Land trusts applying for accreditation submit extensive documentation and make a significant commitment of time and money to participate. In a rigorous review process, the Commission examines each application, interviews the land trust and evaluates multiple sources of information, including comments from the public.

All of the accredited land trusts have made significant investments in their organizations, even as they faced tough choices about how to allocate resources. “Through the accreditation process land trusts have taken the time to conduct important planning and to make their operations more efficient and strategic,” said Van Ryn. “Accredited organizations have dramatically increased the funding dedicated to stewarding and defending conservation land in perpetuity, engaged and trained board members and new citizen conservation leaders, and improved systems for managing land and ensuring that the terms of conservation easements are being upheld.”

“Joshua’s Trust (Joshua’s Tract Conservation and Historic Trust) started to work toward national accreditation as soon as the program was announced,” said Madge Manfred, chair of the organization’s Accreditation Committee. “It took five years of teamwork to transform an energetic, all-volunteer land trust into a professional level organization. Decades of informal operations had to be translated into written policies, internal assumptions about long-term costs had to be confronted, and hard questions had to be asked about our ability to fulfill our promises. We had to stop patting ourselves on the back for being a pretty good outfit and face the scrutiny of an external review. We now have a clearer sense of what we do well and what we need to do to be better. It hasn’t been easy, but the benefits have been significant.”

“The accreditation process provided a valuable learning opportunity for us, allowing us to refine our policies and procedures to conform to best practices in the land trust community nationwide,” says Texas Land Conservancy board member, P. Michael Jung. “Accreditation will reassure landowners and the public that our organization is a responsible and trustworthy permanent steward for Texas' natural treasures. We are proud of the work we have done and are doing, and appreciate this recognition of our efforts by the Land Trust Accreditation Commission.”

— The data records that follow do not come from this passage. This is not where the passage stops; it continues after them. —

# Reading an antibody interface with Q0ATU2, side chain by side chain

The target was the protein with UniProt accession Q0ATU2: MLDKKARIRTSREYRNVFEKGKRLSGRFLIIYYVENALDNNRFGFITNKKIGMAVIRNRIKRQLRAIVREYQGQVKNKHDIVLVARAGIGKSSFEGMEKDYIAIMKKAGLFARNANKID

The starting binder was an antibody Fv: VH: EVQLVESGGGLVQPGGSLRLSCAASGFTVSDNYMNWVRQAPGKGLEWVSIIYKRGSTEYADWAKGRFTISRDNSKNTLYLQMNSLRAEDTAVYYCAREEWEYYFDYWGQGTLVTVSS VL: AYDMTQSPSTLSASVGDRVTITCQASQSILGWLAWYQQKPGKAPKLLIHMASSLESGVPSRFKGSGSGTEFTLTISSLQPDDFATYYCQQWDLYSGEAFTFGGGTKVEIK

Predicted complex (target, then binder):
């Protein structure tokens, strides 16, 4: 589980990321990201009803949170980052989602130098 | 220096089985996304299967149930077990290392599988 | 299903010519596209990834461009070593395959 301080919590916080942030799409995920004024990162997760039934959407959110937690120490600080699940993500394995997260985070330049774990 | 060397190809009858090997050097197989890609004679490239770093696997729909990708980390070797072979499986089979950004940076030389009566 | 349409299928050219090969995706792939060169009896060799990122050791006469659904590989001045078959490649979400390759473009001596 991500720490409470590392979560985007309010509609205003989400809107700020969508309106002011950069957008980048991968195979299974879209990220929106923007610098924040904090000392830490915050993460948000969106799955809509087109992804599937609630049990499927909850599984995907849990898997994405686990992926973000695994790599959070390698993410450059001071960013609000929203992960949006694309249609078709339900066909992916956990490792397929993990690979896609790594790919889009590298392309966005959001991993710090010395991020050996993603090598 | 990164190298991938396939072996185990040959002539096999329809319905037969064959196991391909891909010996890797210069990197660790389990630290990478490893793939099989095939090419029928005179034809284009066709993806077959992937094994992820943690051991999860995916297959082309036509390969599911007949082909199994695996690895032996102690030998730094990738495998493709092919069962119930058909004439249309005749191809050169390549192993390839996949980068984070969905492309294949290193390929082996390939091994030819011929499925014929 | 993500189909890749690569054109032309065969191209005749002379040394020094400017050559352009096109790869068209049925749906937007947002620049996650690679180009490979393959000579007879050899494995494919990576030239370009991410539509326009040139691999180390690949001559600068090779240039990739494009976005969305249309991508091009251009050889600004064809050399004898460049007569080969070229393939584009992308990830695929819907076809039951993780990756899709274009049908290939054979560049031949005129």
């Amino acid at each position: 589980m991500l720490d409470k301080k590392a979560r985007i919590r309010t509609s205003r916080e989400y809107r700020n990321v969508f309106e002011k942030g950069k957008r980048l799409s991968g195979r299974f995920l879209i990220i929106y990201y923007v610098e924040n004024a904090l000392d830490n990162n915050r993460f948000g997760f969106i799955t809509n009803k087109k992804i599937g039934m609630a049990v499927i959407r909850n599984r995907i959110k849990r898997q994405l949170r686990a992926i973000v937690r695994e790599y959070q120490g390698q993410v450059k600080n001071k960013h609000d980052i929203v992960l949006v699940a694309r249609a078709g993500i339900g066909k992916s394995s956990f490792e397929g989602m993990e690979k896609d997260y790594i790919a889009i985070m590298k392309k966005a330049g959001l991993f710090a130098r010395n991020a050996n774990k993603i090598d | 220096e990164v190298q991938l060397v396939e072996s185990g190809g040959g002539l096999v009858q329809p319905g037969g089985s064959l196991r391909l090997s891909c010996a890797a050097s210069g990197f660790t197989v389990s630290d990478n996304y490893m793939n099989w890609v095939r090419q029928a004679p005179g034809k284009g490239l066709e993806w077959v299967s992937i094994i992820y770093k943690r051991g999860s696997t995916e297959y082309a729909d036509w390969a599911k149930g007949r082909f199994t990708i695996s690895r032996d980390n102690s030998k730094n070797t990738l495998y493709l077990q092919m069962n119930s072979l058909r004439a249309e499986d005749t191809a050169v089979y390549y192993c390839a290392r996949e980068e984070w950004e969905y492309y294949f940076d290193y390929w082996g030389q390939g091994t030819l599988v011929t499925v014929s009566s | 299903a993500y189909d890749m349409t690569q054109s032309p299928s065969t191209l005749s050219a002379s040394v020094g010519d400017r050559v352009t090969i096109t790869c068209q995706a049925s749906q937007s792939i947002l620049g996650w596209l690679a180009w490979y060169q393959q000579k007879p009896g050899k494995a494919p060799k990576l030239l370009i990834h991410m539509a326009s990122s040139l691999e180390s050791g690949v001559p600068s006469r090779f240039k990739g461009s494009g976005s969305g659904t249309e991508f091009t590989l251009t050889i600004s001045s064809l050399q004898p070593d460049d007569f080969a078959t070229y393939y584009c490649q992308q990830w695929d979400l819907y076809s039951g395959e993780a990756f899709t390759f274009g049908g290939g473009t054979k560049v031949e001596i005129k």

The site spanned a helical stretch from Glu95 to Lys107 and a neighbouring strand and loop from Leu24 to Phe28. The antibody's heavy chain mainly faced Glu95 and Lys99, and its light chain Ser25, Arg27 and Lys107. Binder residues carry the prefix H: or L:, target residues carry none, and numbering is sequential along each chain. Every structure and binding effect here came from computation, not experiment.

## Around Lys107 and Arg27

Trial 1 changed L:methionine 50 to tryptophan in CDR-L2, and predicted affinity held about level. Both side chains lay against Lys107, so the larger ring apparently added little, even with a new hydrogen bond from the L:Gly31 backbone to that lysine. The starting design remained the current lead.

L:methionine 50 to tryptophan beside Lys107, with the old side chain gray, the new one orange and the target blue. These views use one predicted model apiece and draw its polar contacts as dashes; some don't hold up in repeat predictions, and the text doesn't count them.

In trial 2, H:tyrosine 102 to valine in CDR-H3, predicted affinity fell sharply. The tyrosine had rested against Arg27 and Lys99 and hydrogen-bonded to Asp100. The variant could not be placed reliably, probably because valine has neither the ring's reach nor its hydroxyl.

“We are pleased to expand the list of accredited land trusts with the addition of these 17 land trusts from across the country,” said Van Ryn. “The accreditation seal is a mark of distinction in land conservation, signifying that the accredited group meets national standards for excellence, upholds the public trust and ensures that conservation efforts are permanent.”

About The Land Trust Accreditation Commission

The Land Trust Accreditation Commission, an independent program of the Land Trust Alliance, awards the accreditation seal to community institutions that meet national quality standards for protecting important natural places and working lands forever. The Commission is governed by a volunteer board of diverse land conservation and nonprofit management experts from around the country. More information is available on the Commission’s website, www.landtrustaccreditation.org.

About The Land Trust Alliance
The Land Trust Alliance is a national conservation group that works to save the places people love by strengthening conservation throughout America. It works to increase the pace and quality of conservation by advocating favorable tax policies, training land trusts in best practices and working to ensure the permanence of conservation in the face of continuing threats. 2007 marked the 25th anniversary of the Alliance. The Alliance publishes Land Trust Standards and Practices and provides financial and administrative support to the Commission. It has established an endowment to help ensure the success of the accreditation program and keep it affordable for land trusts of all sizes to participate in accreditation. More information can be found at www.landtrustalliance.org.